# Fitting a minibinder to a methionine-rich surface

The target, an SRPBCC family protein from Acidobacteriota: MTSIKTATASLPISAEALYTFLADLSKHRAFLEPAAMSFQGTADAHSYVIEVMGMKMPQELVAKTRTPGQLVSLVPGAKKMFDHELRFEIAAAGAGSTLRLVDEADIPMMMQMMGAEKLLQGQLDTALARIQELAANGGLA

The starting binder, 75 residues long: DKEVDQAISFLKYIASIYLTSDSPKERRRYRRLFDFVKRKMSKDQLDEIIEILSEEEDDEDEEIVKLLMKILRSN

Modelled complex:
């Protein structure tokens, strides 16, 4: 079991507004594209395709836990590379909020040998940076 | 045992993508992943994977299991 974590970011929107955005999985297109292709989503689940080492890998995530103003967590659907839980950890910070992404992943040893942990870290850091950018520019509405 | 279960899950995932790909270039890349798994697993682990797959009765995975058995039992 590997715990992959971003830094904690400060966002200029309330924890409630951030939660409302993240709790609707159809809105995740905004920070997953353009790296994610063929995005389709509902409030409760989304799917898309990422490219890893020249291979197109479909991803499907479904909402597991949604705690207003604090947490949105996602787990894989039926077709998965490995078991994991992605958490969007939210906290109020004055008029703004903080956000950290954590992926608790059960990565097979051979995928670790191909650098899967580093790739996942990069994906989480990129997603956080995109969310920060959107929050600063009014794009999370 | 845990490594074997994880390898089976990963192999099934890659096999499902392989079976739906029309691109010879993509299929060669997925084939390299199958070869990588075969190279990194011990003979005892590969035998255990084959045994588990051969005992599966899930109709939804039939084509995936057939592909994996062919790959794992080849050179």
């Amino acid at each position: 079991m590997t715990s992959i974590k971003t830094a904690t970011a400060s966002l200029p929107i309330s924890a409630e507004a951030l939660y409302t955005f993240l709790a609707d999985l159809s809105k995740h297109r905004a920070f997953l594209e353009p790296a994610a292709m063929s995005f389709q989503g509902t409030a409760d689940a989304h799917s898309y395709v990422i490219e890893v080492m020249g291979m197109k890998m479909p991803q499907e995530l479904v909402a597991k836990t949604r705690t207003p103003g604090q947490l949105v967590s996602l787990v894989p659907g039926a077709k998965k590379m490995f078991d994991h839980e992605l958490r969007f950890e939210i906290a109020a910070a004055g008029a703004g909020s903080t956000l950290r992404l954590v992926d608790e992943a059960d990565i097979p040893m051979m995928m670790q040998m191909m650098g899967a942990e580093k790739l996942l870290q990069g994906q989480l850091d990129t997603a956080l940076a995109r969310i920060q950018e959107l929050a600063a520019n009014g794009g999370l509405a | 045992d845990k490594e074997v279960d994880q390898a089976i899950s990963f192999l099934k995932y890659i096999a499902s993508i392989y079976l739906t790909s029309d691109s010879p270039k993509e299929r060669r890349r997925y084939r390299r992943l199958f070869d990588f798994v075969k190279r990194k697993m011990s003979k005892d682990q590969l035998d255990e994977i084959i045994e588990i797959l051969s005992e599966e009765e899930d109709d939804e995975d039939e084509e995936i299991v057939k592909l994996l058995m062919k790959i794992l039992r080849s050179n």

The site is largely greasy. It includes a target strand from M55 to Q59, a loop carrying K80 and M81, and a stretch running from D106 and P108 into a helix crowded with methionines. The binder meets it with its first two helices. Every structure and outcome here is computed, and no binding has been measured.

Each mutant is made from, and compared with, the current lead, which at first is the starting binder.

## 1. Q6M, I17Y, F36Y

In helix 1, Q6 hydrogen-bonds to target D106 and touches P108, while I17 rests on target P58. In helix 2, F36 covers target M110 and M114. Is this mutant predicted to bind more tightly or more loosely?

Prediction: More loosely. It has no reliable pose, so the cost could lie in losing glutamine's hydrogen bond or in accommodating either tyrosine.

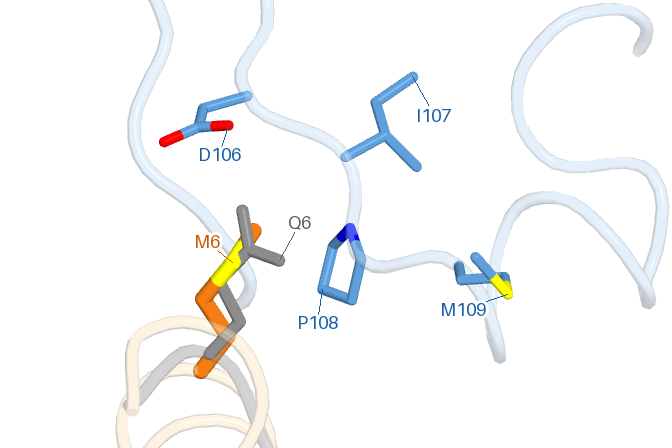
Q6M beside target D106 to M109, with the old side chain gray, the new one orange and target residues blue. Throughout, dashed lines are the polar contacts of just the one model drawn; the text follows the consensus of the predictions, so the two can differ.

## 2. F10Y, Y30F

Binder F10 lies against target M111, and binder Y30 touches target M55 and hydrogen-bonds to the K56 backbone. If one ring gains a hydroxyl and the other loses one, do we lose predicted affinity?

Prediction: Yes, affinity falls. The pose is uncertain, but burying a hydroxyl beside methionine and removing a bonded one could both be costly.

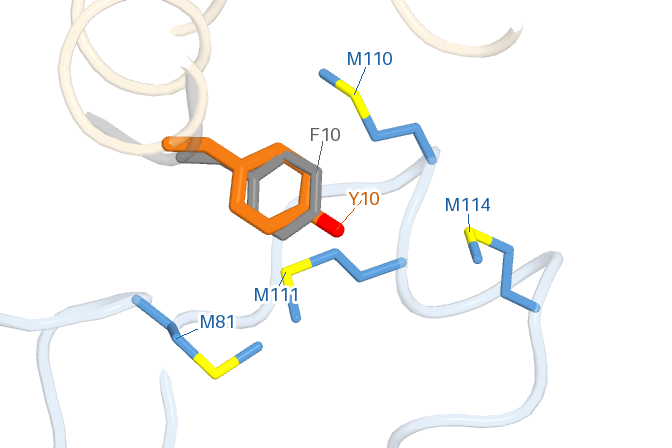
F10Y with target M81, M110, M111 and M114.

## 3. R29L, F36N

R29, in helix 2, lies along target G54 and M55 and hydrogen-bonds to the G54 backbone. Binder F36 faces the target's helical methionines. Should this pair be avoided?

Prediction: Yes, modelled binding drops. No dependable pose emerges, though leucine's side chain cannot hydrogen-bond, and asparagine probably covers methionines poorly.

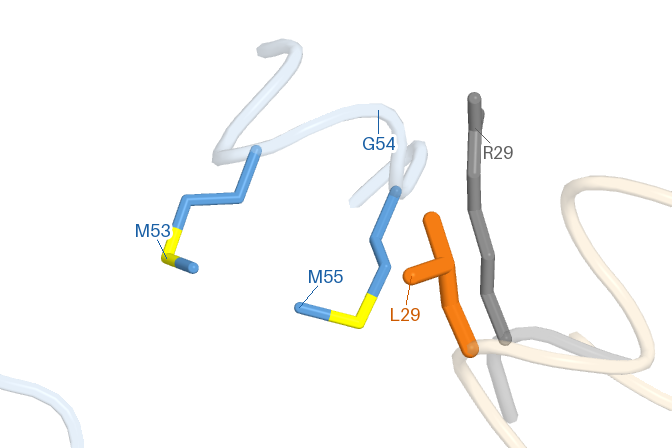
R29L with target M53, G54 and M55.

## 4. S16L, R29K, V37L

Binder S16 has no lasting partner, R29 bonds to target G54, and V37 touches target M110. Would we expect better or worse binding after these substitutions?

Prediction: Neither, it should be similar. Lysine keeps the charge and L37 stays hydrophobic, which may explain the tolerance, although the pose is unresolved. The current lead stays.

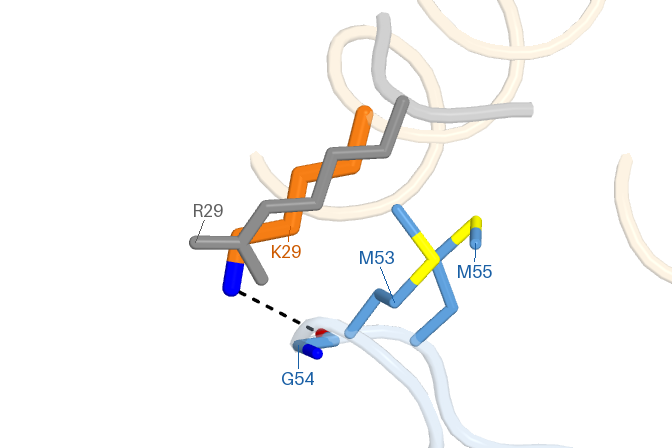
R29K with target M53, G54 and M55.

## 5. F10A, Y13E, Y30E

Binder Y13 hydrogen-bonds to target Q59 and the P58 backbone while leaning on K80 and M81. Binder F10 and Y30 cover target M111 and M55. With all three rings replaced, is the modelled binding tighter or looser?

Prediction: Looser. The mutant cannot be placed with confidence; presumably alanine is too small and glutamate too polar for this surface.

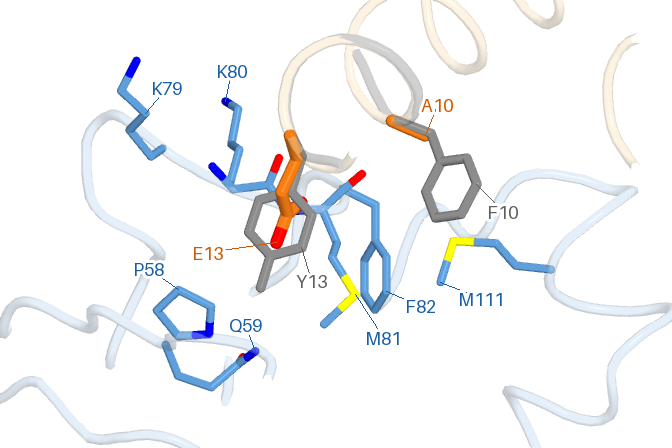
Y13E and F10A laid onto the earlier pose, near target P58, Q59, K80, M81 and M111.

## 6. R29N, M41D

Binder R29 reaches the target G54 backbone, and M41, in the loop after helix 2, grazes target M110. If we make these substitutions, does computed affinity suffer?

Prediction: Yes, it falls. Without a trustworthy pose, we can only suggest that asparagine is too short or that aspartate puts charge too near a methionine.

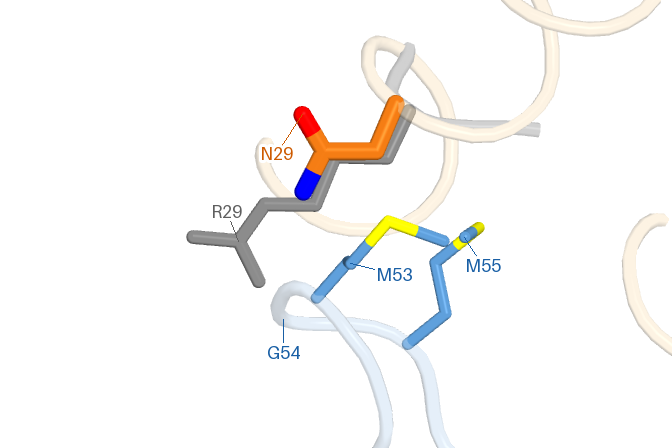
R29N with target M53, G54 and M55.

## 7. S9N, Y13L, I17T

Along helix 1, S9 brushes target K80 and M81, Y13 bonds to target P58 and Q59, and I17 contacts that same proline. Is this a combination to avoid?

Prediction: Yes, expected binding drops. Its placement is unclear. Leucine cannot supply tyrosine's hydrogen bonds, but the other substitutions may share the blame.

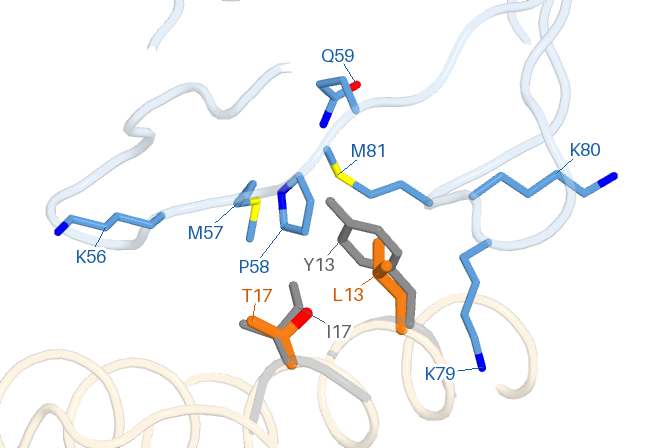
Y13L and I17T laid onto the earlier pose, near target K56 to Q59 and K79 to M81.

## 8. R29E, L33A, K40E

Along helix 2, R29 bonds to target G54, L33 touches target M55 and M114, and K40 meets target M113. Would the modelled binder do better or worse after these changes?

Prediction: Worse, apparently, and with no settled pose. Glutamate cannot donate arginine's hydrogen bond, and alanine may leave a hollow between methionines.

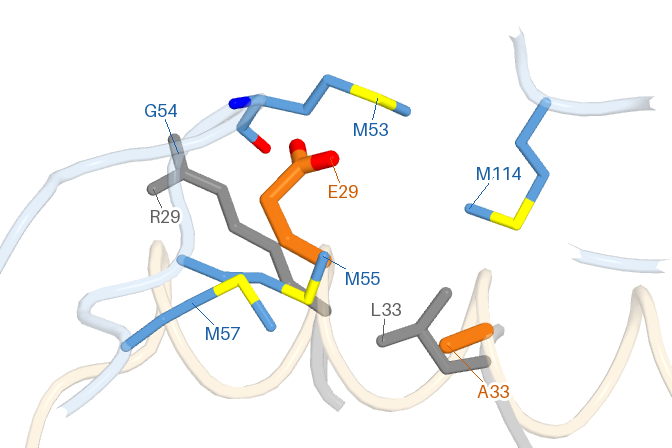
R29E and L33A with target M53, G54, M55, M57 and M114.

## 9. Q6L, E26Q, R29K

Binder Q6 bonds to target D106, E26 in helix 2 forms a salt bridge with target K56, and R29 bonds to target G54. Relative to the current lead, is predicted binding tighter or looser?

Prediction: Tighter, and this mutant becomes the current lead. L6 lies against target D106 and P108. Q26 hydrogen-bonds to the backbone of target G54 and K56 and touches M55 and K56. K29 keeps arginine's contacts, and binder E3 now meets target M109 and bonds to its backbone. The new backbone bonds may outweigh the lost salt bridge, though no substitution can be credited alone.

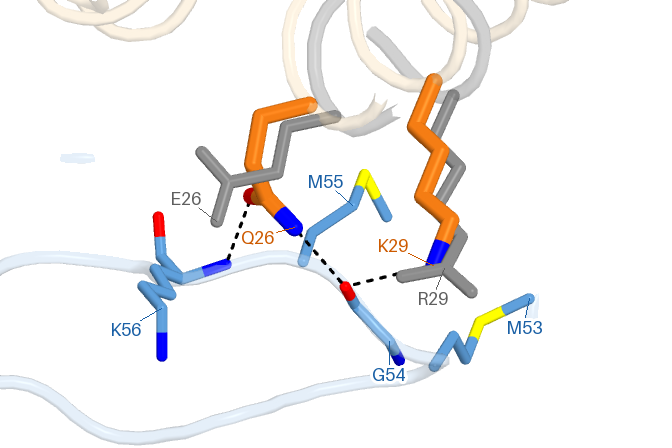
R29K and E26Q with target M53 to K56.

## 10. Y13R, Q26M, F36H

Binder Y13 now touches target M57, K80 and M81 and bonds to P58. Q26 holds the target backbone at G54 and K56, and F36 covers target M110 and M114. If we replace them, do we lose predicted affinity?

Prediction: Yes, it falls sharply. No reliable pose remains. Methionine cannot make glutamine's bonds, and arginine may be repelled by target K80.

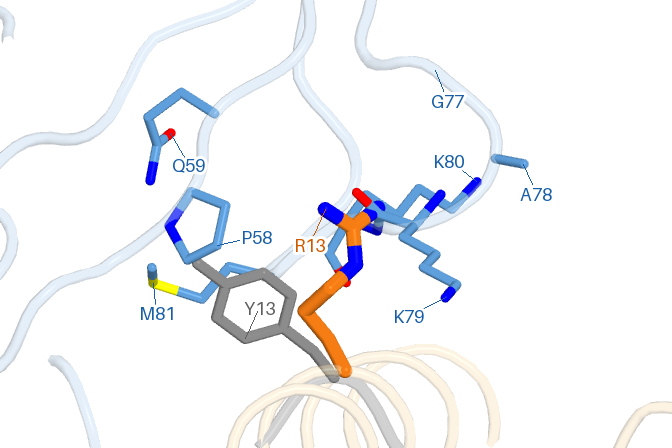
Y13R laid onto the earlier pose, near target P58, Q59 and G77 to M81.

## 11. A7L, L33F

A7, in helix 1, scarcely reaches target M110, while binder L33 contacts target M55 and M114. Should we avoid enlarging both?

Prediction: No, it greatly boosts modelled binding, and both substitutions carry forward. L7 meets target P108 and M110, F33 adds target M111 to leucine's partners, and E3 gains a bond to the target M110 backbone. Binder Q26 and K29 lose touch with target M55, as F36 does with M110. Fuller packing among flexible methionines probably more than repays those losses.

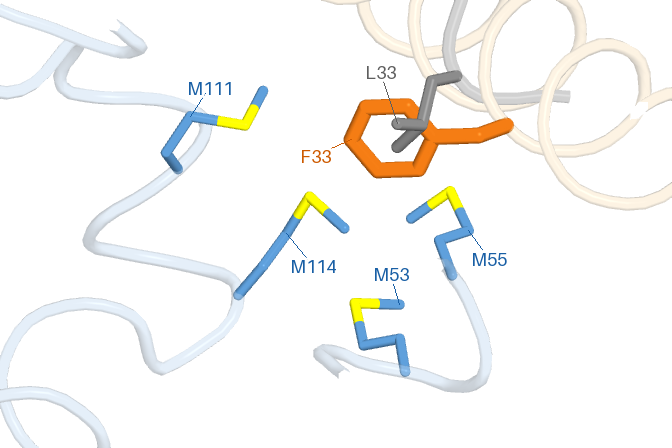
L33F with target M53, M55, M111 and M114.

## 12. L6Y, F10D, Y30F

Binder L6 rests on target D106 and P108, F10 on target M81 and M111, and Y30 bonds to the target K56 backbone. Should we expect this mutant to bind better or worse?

::::

● EXERCISE
Print nothing but the lines above starting with the line that contains "## 2. F10Y, Y30F" and going on through the line that contains "## 3. R29L, F36N". Leave out the pictures.

● RESPONSE TO THIS TASK
## 2. F10Y, Y30F

Binder F10 lies against target M111, and binder Y30 touches target M55 and hydrogen-bonds to the K56 backbone. If one ring gains a hydroxyl and the other loses one, do we lose predicted affinity?

Prediction: Yes, affinity falls. The pose is uncertain, but burying a hydroxyl beside methionine and removing a bonded one could both be costly.

F10Y with target M81, M110, M111 and M114.

## 3. R29L, F36N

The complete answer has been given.